In this chapter we give a systematic description of which steps the method of canonical quantisation consists of. The basic idea, due to Dirac, is that one quantises the unconstrained phase space, resulting in a kinematical Hilbert space and then imposes the vanishing of the constraints as operator equations on physical states. The motivation behind this ‘quantisation before constraining’ is that in the opposite procedure one would need to know the full set of Dirac observables. This may not only be practically hard even classically as in the case of interacting field theories such as GR but, even if the full set of Dirac observables could be found, it could be very hard to find representations of their corresponding Poisson algebra, see, for example, [189, 205, 260] and the previous chapter.
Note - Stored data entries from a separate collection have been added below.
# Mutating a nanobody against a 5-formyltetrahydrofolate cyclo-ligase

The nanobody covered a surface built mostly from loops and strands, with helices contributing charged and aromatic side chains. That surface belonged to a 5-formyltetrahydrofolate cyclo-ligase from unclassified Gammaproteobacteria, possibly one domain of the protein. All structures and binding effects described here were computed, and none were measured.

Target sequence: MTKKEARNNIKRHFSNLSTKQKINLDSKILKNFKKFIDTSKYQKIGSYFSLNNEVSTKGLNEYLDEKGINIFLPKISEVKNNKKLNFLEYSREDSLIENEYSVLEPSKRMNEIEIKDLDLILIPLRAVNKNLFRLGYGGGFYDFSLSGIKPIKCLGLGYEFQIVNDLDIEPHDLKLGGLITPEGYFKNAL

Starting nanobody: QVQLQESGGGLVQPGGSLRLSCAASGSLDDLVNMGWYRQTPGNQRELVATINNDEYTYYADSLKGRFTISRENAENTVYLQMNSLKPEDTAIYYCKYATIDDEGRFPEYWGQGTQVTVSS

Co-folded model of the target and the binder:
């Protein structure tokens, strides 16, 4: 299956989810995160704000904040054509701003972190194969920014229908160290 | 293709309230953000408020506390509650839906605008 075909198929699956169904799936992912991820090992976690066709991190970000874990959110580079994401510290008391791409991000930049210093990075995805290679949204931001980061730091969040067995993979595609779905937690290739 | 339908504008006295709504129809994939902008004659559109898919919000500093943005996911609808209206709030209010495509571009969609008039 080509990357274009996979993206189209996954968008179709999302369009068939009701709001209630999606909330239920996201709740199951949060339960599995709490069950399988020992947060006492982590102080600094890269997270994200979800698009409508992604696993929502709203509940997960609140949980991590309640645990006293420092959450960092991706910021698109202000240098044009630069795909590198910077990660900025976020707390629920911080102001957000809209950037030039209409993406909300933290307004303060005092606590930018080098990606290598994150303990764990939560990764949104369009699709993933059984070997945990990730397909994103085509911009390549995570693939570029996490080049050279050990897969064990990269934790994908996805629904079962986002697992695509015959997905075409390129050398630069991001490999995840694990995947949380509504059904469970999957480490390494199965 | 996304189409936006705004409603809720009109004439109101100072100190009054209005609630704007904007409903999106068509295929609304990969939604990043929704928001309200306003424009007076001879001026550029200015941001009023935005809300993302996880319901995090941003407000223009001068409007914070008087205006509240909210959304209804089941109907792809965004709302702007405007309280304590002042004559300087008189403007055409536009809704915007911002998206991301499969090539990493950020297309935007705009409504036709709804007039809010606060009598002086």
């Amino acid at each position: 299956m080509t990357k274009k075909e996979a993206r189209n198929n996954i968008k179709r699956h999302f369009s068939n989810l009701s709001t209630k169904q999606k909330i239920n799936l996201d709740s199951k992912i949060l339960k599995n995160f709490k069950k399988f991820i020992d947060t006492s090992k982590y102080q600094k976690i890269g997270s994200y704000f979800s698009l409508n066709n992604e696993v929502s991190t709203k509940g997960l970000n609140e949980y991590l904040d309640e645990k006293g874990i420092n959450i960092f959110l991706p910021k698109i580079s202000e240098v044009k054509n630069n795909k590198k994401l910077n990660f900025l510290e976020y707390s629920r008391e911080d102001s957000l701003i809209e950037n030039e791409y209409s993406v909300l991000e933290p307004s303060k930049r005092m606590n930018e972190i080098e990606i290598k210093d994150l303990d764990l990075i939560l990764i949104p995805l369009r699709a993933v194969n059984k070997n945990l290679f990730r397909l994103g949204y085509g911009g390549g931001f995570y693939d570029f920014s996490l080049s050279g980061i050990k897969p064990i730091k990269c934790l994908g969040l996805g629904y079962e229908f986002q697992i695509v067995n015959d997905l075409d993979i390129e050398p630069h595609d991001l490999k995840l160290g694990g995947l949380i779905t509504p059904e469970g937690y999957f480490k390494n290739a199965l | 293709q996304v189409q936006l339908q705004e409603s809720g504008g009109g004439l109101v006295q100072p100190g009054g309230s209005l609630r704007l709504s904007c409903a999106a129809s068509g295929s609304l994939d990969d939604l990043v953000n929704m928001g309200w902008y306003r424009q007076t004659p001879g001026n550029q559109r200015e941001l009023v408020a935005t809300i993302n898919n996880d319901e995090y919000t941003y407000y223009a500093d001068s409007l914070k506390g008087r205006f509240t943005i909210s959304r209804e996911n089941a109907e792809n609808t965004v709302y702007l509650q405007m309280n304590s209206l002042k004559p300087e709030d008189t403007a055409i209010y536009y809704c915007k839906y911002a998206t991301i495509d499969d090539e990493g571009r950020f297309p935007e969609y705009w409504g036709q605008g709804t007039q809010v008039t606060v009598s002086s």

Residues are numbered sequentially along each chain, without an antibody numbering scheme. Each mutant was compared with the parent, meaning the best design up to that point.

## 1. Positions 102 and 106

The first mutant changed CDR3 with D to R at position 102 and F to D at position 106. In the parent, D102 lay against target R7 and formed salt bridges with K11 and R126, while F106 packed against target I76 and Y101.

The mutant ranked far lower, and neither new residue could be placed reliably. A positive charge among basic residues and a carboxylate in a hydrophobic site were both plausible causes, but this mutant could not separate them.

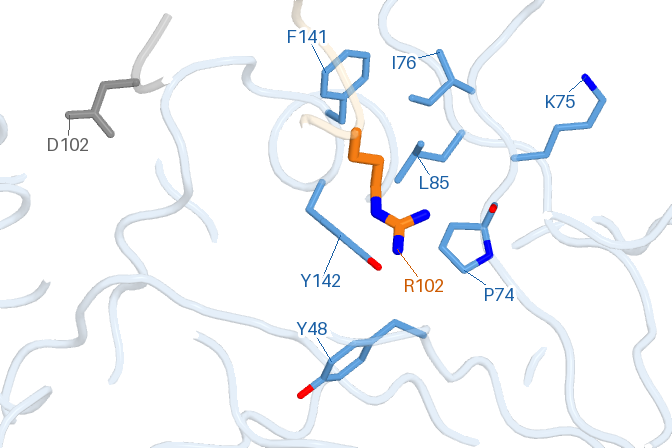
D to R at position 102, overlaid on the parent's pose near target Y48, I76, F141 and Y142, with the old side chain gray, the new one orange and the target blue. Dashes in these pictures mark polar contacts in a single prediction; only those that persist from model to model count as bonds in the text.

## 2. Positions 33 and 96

Thus, Dirac quantisation is a way to enter the quantum regime even if the underlying classical system is too complicated in order to find all its gauge invariants. While it will be even harder to find all the quantum Dirac observables, the real advantage is that (1) in a concrete physical situation we only need a few of these invariants rather than all of them and (2) starting from the kinematical representation of non-observable quantities we automatically arrive at an induced representation of the invariants which can be expressed in terms of the non-observables.

The canonical approach is ideally suited to constructing background metric-independent representations of the canonical commutation relations as is needed, for example, in quantum gravity. Dirac's original work was subsequently refined by many authors, see, for example, [16, 17, 266–278]. In what follows we present a modern account.